Occultifur

Scientific classification
- Kingdom: Fungi
- Division: Basidiomycota
- Class: Cystobasidiomycetes
- Order: Cystobasidiales
- Family: Cystobasidiaceae
- Genus: Occultifur Oberw. (1990)
- Type species: Occultifur internus (L.S. Olive) Oberw. (1990)
- Species: O. brasiliensis O. corticiorum O. externus O. kilbournensis O. lumbricifer O. mephitis O. plantarum O. rivoirei O. tropicalis

= Occultifur =

Genus of fungi

Occultifur is a genus of fungi in the family Cystobasidiaceae. Species are parasites of other fungi and, microscopically, have auricularioid (laterally septate) basidia and basidiospores that germinate by yeast cells. Several species are currently only known from their yeast states. The genus is distributed worldwide.

==Taxonomy==
Occultifur was proposed in 1990 by German mycologist Franz Oberwinkler for a fungus with auricularioid (tubular and laterally septate) basidia that occurred as a parasite in the fruit bodies of Dacrymyces species.
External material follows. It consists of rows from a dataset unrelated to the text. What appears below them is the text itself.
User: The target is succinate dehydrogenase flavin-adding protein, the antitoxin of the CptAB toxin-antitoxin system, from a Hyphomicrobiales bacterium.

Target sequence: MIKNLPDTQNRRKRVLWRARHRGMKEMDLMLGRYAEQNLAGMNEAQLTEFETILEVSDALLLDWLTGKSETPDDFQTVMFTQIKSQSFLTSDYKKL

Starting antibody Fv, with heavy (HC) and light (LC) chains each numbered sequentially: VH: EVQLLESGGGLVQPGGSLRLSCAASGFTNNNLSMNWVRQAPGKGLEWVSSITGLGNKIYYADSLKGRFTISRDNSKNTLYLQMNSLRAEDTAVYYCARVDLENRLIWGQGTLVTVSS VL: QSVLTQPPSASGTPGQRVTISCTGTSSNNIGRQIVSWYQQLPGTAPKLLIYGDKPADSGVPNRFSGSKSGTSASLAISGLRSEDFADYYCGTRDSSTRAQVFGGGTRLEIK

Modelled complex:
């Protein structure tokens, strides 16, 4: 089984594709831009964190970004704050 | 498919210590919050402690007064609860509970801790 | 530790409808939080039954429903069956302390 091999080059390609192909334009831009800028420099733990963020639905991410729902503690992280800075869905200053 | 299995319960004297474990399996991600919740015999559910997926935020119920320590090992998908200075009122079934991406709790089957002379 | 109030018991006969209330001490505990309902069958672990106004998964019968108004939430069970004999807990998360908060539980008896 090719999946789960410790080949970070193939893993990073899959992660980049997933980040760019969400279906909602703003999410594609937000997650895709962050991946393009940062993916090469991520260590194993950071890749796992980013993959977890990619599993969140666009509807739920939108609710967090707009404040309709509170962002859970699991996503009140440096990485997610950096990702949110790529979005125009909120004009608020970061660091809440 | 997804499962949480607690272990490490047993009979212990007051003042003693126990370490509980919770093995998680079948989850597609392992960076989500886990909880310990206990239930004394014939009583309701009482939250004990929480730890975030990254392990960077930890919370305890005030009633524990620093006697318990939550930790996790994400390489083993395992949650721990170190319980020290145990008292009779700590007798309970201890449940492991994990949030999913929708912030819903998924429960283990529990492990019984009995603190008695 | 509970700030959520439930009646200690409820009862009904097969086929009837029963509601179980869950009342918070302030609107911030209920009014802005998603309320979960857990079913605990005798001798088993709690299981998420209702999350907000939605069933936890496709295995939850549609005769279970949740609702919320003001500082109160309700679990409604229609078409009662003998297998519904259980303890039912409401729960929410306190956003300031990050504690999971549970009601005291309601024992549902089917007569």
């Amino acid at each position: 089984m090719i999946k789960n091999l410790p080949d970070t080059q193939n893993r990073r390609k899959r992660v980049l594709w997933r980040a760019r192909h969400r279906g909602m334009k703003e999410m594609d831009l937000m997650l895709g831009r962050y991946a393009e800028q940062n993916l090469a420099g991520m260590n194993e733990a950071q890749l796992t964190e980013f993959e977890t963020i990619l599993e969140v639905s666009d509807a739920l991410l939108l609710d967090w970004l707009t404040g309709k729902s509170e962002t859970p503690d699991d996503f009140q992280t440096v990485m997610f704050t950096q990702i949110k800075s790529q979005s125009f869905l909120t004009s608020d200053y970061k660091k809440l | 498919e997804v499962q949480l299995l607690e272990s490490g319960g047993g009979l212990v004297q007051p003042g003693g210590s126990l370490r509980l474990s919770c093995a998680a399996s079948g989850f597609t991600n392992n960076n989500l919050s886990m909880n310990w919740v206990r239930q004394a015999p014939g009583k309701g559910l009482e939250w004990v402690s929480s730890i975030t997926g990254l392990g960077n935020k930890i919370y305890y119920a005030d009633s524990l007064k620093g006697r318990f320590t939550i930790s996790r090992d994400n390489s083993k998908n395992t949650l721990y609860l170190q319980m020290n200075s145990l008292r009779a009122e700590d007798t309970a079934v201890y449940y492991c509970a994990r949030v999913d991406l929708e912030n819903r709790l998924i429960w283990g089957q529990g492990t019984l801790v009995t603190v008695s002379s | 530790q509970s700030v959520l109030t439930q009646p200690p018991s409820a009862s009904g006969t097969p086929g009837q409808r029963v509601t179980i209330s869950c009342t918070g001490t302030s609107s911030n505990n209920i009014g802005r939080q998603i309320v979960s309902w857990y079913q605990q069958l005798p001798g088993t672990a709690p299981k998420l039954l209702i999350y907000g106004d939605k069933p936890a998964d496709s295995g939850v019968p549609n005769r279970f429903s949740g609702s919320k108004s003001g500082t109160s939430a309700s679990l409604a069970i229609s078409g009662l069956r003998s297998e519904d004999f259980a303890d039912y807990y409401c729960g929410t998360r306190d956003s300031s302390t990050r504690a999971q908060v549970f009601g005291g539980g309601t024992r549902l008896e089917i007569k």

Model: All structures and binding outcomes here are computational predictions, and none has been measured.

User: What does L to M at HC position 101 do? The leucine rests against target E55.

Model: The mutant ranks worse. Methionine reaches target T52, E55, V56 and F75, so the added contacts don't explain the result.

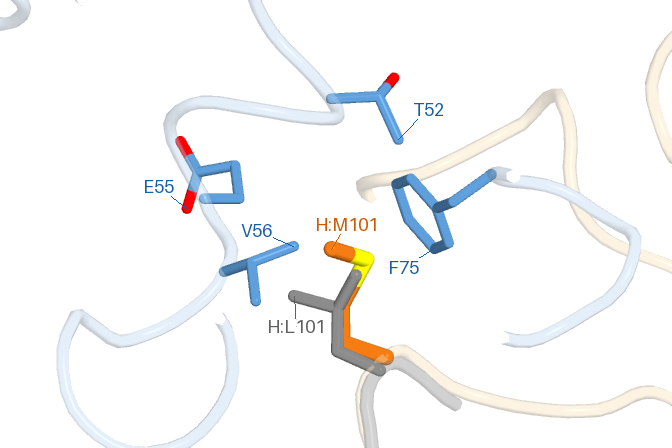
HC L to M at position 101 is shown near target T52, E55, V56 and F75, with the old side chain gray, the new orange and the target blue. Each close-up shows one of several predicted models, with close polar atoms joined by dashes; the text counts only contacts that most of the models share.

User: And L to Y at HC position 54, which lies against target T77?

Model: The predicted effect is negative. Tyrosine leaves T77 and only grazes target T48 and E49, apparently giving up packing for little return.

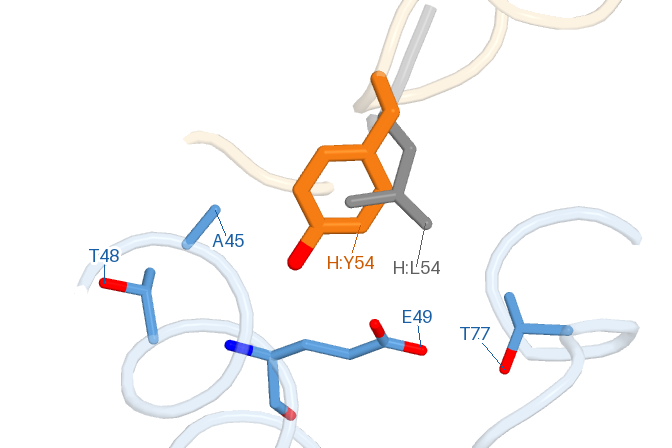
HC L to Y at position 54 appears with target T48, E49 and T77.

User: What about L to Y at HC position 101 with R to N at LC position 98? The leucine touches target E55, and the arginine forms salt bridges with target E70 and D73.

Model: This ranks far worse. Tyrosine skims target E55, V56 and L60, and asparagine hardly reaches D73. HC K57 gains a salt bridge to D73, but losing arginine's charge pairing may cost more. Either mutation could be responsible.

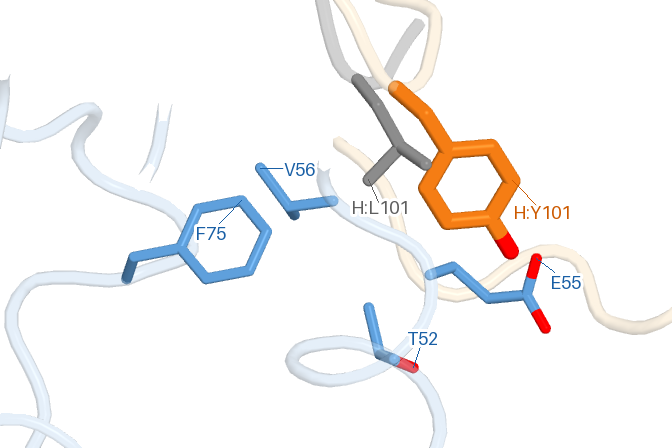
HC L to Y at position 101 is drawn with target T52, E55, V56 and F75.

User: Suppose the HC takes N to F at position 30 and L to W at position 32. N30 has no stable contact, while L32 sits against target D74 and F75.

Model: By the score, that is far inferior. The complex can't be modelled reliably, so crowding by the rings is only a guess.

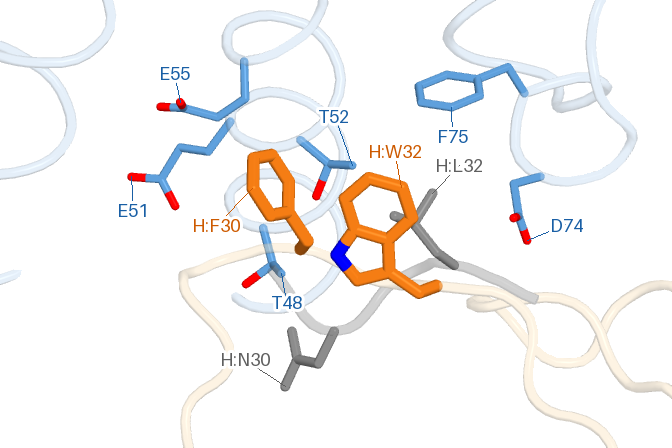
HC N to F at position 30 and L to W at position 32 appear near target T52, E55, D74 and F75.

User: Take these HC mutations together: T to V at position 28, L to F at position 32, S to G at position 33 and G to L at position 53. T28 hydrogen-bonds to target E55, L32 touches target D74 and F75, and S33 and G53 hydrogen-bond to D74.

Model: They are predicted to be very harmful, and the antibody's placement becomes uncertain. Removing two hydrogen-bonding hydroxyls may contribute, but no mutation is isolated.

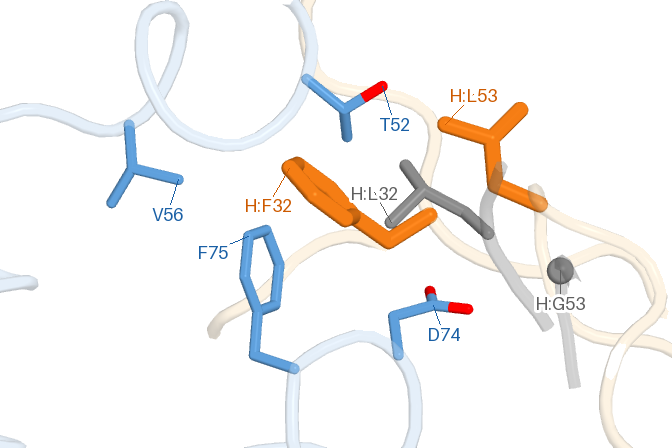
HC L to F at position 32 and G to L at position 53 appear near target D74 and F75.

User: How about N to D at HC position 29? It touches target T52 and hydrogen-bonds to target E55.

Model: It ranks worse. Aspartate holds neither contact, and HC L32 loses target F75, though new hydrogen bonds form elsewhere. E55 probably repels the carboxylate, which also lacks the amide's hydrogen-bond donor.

The species had previously been referred to the genus Platygloea, but was distinguished from fungi in that genus by its parasitic lifestyle, by its production of haustorial cells that connect to host hyphae, and by its formation of a yeast state. Subsequent authors referred additional species to Occultifur.

Molecular research, based on cladistic analysis of DNA sequences, has shown that Occultifur is a monophyletic (natural) genus. An additional five or so yeast species have been added to the genus.